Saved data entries
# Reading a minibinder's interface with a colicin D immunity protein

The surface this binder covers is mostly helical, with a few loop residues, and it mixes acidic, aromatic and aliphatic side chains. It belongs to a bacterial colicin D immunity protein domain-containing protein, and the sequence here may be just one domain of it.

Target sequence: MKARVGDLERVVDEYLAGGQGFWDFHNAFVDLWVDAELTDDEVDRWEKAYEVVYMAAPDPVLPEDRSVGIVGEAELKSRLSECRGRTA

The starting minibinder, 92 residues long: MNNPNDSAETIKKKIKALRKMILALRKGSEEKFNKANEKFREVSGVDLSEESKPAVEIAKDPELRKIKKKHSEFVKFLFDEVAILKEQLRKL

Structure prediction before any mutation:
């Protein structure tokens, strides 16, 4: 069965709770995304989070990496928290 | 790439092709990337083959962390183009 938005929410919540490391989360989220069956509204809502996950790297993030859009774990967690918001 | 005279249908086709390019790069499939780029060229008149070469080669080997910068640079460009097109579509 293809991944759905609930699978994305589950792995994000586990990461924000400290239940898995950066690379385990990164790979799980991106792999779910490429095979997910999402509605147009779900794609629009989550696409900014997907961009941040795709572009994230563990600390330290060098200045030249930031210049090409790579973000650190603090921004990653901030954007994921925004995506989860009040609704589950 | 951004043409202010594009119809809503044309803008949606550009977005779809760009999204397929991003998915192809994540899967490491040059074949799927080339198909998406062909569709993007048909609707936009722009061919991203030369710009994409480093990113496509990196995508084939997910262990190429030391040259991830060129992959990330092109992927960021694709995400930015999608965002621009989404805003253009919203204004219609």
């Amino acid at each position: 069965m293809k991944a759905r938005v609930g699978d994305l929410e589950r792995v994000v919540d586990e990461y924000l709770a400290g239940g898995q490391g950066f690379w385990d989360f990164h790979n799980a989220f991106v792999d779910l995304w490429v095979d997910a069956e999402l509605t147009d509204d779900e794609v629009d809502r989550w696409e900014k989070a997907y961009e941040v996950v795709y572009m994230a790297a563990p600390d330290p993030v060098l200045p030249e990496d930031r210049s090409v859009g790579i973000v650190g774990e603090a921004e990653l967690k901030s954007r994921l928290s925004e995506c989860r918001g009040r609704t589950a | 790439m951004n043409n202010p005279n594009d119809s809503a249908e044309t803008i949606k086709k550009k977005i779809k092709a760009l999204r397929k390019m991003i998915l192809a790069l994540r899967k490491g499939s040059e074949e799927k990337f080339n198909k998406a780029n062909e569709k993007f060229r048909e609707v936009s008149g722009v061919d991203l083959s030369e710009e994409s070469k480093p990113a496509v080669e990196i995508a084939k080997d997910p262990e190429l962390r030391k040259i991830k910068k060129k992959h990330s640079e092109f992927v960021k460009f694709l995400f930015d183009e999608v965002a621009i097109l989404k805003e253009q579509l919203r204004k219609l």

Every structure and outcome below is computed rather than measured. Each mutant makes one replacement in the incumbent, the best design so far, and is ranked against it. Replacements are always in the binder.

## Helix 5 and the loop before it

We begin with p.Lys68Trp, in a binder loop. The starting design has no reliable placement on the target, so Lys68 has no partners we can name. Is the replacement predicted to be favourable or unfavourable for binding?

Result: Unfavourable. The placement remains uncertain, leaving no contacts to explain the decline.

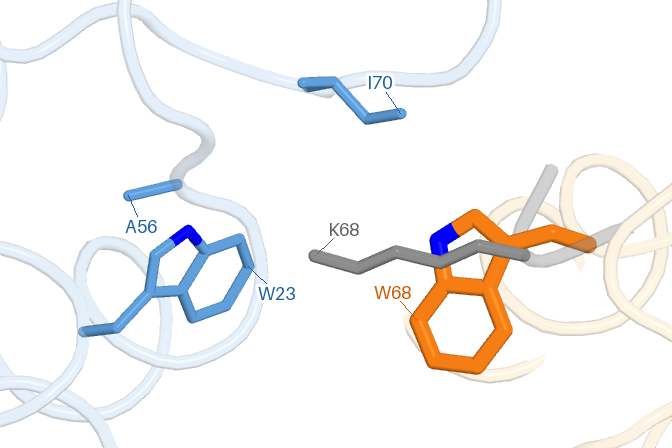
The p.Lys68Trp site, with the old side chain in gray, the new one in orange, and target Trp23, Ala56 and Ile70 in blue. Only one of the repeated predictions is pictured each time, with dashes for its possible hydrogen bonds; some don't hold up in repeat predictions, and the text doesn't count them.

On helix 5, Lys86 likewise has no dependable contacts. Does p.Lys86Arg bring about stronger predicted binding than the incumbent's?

▶ _EXERCISE OBJECTIVE_
Look above for the line with "The p.Lys68Trp site, with", then copy it and each later line exactly, stopping at the last line of the records.

▶ _ANSWER TO THE EXERCISE_
The p.Lys68Trp site, with the old side chain in gray, the new one in orange, and target Trp23, Ala56 and Ile70 in blue. Only one of the repeated predictions is pictured each time, with dashes for its possible hydrogen bonds; some don't hold up in repeat predictions, and the text doesn't count them.

On helix 5, Lys86 likewise has no dependable contacts. Does p.Lys86Arg bring about stronger predicted binding than the incumbent's?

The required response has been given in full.